Dark roast hot sauce

Next up, the dark roast hot sauce paired with a dark roast coffee. As it turns out, it was hands-down my favorite combination. The hot sauce cut the edge and bitterness of the intense dark roast and helped neutralize its acidic profile with its sweet, warm, and comforting flavor with tasting notes of cinnamon, cocoa, vanilla, and molasses. It was also the sauce I liked best on its own, which can also be used for much more than just black coffee (like lattes, mochas, teas, desserts, or really whatever else your hot sauce-loving heart desires).

What are the benefits of adding hot sauce to coffee?

Aside from a pleasant flavor, stirring hot sauce into coffee can add a few additional health benefits to your morning brew. As registered dietitian Robin Foroutan, RD, previously told Well+Good, the capsaicin (the compound found in chili peppers that makes them hot) in hot sauce is high in antioxidants, which is critical for staving off diseases caused by free radicals—aka unstable molecules that our bodies create in response to the daily stresses of living. Plus, capsaicin is one of the best longevity-boosting and anti-inflammatory spices, according to Gary W. Small, MD, the physician in chief for behavioral health at Hackensack Meridian Health.
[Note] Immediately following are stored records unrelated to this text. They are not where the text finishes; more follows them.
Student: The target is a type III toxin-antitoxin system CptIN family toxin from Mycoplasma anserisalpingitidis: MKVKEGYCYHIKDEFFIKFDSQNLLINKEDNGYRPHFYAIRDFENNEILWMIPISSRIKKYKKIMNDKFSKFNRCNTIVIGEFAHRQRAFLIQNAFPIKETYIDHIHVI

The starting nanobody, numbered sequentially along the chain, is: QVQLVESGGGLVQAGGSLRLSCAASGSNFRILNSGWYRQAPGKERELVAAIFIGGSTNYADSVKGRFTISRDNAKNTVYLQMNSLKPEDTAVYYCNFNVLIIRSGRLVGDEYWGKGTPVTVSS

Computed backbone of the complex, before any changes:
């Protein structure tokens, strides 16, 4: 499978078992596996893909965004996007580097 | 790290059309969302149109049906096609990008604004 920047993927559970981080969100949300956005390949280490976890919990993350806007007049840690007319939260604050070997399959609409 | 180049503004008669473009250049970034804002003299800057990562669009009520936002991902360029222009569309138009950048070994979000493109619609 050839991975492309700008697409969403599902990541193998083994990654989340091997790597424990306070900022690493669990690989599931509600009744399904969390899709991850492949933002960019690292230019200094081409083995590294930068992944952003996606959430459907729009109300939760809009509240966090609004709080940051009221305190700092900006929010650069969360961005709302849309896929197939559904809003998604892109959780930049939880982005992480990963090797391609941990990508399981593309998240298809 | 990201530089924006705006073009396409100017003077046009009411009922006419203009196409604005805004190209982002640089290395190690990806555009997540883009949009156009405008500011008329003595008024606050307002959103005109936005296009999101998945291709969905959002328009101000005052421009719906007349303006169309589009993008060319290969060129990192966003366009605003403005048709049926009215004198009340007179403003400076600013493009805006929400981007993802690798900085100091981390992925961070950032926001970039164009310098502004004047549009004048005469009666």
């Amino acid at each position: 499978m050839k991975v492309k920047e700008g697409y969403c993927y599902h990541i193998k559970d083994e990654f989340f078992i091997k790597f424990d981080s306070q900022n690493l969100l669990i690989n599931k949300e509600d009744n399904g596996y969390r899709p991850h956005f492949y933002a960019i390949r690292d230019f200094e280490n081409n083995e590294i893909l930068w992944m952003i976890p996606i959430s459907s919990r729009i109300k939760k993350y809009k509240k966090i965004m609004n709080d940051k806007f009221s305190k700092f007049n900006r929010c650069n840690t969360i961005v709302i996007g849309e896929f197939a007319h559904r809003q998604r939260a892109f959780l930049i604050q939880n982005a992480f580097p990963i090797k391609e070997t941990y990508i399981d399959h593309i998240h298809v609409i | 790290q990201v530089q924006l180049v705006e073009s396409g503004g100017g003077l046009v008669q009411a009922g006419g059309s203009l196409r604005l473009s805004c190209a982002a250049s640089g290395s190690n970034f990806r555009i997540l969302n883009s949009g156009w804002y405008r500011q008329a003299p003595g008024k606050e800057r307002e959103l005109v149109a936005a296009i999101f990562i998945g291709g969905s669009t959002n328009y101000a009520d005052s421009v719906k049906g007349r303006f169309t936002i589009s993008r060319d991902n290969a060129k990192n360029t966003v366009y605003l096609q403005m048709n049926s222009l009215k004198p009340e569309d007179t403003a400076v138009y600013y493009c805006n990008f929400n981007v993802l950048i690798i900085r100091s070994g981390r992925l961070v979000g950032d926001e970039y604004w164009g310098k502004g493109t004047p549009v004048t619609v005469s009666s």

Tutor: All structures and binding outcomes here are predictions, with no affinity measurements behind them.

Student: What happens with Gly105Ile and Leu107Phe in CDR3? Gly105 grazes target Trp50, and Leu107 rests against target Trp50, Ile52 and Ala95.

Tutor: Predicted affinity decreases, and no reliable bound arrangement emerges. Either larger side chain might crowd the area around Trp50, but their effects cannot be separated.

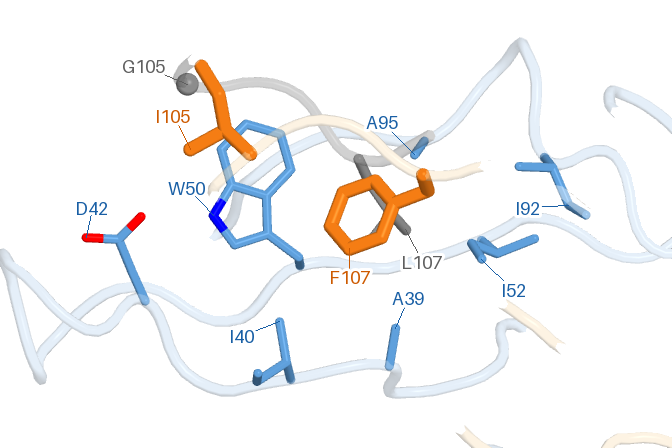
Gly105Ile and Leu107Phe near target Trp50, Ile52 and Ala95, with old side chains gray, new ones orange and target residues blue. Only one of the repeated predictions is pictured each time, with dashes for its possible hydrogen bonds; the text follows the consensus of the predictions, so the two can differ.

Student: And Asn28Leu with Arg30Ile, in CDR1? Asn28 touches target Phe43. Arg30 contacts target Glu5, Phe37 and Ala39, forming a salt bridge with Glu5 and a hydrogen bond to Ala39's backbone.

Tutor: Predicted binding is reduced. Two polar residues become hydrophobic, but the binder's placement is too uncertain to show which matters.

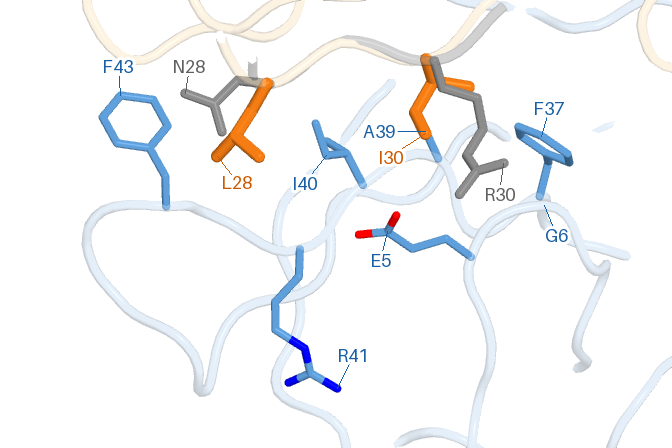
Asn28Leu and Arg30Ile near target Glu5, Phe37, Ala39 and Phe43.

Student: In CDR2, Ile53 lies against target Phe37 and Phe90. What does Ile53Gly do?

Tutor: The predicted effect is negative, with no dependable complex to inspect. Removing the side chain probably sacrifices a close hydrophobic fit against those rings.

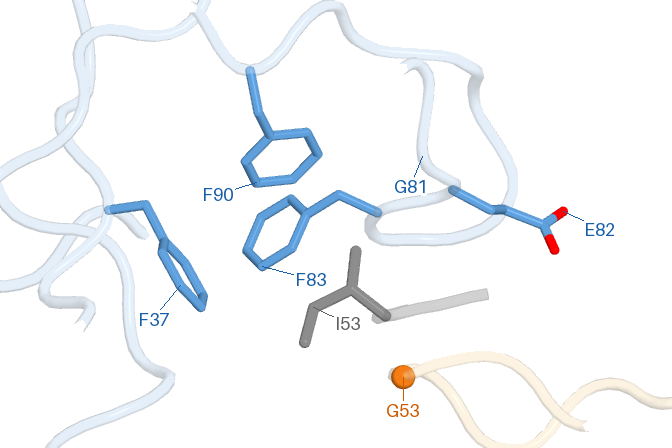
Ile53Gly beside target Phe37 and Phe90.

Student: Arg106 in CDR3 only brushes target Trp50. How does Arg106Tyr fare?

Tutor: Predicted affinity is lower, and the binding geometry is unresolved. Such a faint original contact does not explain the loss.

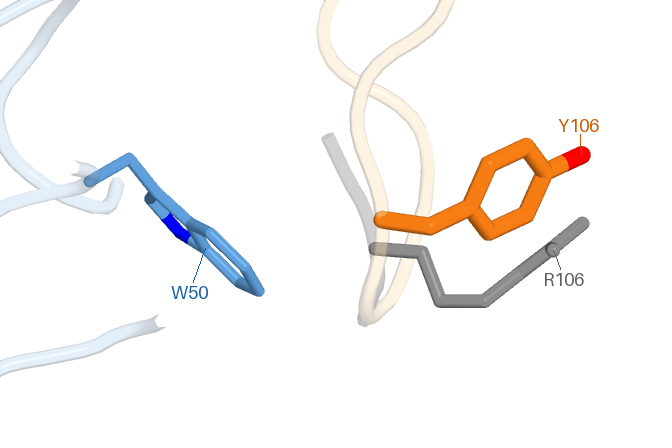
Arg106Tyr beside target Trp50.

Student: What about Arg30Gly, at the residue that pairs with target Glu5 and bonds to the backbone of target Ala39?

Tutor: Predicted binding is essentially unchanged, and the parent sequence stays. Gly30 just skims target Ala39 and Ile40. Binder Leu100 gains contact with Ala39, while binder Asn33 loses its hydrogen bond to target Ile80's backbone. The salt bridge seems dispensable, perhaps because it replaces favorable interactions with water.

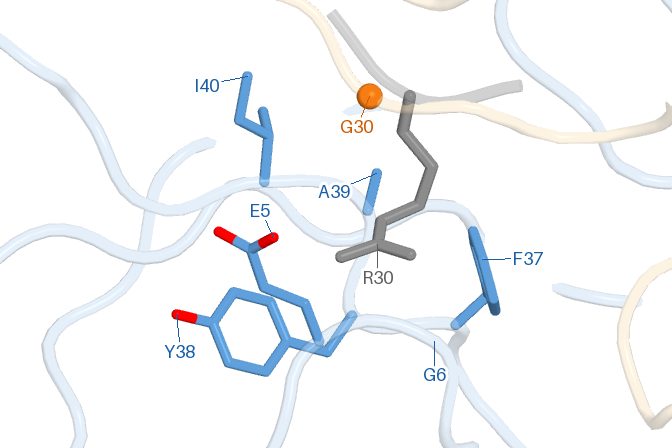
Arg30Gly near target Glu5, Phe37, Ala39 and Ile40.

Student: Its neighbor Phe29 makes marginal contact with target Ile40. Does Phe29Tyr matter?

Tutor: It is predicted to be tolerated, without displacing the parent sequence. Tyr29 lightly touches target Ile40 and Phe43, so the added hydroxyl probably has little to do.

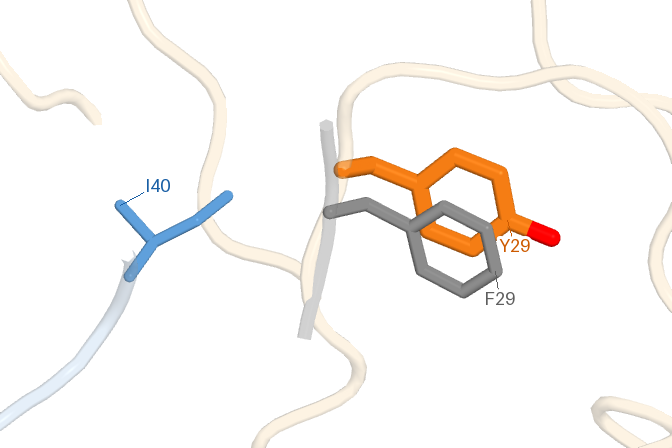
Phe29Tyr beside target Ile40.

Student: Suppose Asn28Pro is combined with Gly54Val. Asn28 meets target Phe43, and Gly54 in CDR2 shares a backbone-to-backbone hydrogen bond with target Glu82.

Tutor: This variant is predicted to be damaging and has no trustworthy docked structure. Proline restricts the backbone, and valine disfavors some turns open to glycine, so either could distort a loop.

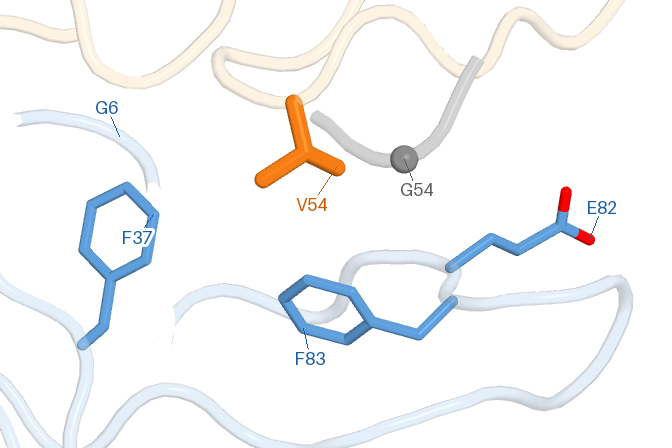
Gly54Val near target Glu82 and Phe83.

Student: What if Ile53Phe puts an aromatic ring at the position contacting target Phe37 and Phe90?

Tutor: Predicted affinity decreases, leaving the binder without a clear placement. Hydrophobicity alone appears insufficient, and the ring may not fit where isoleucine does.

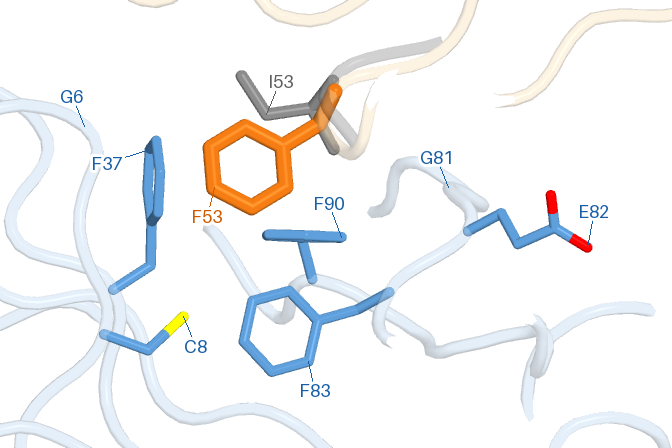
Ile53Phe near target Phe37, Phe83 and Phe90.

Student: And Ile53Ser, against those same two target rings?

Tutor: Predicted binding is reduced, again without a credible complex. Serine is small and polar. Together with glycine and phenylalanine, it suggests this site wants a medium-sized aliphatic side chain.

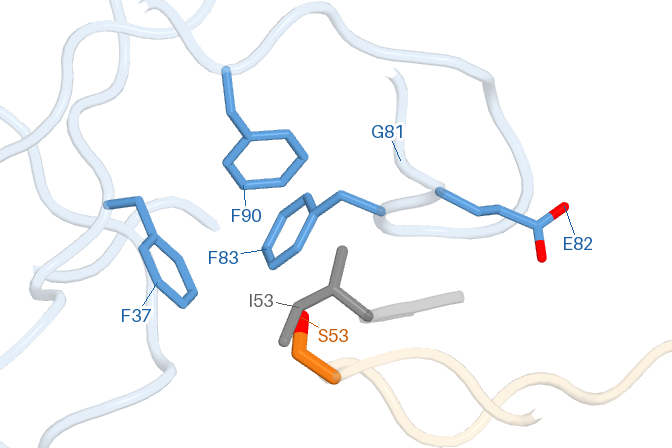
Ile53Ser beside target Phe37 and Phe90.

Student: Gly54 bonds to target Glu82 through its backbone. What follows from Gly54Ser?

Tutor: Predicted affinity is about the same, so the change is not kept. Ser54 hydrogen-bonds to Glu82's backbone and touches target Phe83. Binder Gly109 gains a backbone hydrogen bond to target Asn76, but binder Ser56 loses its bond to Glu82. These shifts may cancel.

Some research also suggests that capsaicin may help reduce some types of pain. "Capsaicin helps to reduce the amount of substance P produced by the body, which is a neuropeptide that the body sends to the brain to signal pain. The less substance P there is, the less feelings of pain the brain registers," Brigitte Zeitlin, MPH, RD, CDN, a registered dietitian and founder of BZ Nutrition, previously told Well+Good.

TL;DR? I can confidently say adding hot sauce to coffee is hands down a win in my book, and I'll be making this delicious (and anti-inflammatory) spicy apple pie macchiato recipe on repeat all fall long.
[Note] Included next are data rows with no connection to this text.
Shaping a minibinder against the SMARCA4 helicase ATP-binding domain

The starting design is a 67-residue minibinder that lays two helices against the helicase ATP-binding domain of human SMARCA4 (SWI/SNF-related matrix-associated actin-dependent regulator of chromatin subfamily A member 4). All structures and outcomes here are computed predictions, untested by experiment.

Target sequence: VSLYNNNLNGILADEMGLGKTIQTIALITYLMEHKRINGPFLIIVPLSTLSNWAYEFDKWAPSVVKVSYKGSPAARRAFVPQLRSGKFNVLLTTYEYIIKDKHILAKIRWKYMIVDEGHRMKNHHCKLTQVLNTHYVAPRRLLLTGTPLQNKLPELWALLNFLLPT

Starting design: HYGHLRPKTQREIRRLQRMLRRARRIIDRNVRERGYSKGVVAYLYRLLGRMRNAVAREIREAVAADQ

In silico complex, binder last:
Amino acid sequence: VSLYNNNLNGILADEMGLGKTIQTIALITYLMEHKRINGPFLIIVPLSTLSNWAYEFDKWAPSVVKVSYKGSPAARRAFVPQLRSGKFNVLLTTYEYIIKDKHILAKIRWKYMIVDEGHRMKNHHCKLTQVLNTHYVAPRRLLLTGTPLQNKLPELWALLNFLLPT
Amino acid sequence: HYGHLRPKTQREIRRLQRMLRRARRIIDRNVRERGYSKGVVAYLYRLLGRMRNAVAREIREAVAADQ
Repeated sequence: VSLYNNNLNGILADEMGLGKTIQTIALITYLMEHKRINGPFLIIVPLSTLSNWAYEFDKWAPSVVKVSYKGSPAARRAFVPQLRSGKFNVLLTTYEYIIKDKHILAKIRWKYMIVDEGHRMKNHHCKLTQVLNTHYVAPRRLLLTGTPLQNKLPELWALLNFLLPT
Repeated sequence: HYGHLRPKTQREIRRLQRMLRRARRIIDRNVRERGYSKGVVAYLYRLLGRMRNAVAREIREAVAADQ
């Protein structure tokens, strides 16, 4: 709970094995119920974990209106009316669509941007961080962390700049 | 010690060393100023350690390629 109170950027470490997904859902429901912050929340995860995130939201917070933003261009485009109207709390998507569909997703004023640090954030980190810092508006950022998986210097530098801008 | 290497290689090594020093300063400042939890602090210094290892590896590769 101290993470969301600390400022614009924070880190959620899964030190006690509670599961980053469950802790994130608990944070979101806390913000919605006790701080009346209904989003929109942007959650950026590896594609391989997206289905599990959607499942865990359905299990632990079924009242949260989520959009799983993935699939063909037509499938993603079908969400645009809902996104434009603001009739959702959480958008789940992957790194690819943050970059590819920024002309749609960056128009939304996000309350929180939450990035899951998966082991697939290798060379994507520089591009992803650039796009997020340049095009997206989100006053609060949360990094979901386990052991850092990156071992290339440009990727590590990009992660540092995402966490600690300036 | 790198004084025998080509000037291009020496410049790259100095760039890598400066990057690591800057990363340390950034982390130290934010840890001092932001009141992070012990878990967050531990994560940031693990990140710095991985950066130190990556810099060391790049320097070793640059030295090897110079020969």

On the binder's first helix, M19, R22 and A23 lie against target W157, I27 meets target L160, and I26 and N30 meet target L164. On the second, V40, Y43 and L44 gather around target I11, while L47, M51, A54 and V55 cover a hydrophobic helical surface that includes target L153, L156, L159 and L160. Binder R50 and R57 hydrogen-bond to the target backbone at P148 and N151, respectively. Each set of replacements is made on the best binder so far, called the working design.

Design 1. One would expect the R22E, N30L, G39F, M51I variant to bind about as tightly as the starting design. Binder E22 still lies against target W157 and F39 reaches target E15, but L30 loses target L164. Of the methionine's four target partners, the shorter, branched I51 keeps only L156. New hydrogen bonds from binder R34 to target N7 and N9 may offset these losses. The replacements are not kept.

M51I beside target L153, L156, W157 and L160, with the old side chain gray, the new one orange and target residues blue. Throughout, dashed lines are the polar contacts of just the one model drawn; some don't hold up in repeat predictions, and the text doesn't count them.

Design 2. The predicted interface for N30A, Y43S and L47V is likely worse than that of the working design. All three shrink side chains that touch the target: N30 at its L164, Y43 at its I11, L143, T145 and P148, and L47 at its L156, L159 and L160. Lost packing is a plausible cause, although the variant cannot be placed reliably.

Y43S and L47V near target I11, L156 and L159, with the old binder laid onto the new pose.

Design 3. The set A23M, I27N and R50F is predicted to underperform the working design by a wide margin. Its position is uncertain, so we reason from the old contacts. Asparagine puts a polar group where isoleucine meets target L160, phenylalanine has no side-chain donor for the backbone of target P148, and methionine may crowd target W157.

Spicy Apple Pie Macchiato Recipe

Yields 1 serving

1 Tsp Dark Roast Ujjo
1 Tsp Adagio candy apple tea
2 shots espresso
1/4 cup water
1/2 cup frothed oat milk

1. Bring water to a boil, then steep tea for 10 minutes. You want it to be strong so that you can still taste it after the milk and espresso are added.

2. Add Ujjo and two shots of espresso, stirring to combine.

3. Froth milk in a separate container, then pour into a cup to combine.

4. Top with salted caramel syrup, brown sugar, and Dark Roast Ujjo drizzle.